▸ **ENTRIES SHOWN**:
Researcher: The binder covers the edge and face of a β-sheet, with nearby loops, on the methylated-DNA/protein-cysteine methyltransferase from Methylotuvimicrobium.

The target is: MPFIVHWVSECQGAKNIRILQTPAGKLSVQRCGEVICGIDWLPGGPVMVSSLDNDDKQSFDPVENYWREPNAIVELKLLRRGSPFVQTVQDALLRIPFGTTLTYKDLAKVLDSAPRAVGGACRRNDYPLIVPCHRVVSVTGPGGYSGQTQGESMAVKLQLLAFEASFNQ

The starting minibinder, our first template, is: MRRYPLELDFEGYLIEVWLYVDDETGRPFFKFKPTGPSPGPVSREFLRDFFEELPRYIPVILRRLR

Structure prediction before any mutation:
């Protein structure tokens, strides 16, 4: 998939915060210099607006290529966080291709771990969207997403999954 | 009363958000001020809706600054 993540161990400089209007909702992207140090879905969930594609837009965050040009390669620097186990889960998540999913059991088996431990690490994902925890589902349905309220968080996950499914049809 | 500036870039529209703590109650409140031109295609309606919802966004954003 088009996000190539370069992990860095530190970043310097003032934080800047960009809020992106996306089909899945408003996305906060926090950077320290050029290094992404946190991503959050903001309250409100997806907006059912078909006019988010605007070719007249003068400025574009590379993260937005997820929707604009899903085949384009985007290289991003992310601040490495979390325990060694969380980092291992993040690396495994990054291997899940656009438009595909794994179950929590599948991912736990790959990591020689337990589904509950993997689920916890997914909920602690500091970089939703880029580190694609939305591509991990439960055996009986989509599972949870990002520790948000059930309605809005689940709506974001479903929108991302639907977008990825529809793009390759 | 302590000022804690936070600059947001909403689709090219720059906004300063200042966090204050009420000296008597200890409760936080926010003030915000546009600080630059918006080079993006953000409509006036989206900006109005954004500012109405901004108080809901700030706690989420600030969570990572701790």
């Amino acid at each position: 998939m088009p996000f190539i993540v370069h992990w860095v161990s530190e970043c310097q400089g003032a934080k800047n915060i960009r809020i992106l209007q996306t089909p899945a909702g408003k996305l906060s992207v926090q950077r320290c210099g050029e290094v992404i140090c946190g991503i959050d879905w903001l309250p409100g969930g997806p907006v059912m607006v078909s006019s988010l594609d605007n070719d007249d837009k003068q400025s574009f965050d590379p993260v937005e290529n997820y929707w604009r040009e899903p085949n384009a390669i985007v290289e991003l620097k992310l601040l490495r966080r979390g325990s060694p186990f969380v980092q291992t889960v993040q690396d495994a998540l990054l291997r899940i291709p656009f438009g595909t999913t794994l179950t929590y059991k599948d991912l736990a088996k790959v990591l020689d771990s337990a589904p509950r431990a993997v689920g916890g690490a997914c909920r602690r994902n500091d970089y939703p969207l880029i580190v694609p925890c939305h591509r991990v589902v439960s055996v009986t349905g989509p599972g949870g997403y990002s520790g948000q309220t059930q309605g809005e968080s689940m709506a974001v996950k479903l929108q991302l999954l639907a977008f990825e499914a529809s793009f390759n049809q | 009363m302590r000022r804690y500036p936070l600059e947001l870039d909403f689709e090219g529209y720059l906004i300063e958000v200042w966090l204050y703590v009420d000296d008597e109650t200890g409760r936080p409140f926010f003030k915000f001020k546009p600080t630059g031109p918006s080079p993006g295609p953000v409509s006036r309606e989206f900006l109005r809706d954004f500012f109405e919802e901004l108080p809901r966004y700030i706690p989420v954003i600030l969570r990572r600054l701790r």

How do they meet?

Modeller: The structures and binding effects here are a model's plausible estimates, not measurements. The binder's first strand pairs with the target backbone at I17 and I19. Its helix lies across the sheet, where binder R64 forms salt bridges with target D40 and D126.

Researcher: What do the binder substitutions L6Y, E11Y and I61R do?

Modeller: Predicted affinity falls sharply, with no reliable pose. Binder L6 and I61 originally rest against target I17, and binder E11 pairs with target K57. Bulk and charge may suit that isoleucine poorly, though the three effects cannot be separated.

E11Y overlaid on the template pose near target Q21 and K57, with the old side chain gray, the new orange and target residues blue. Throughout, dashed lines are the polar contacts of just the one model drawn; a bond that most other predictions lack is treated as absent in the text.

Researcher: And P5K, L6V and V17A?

▸ **TO DO**:
Each line of the data that holds the word "sheet" should be copied.

▸ **OUTPUT OF THE EXERCISE**:
Researcher: The binder covers the edge and face of a β-sheet, with nearby loops, on the methylated-DNA/protein-cysteine methyltransferase from Methylotuvimicrobium.
Modeller: The structures and binding effects here are a model's plausible estimates, not measurements. The binder's first strand pairs with the target backbone at I17 and I19. Its helix lies across the sheet, where binder R64 forms salt bridges with target D40 and D126.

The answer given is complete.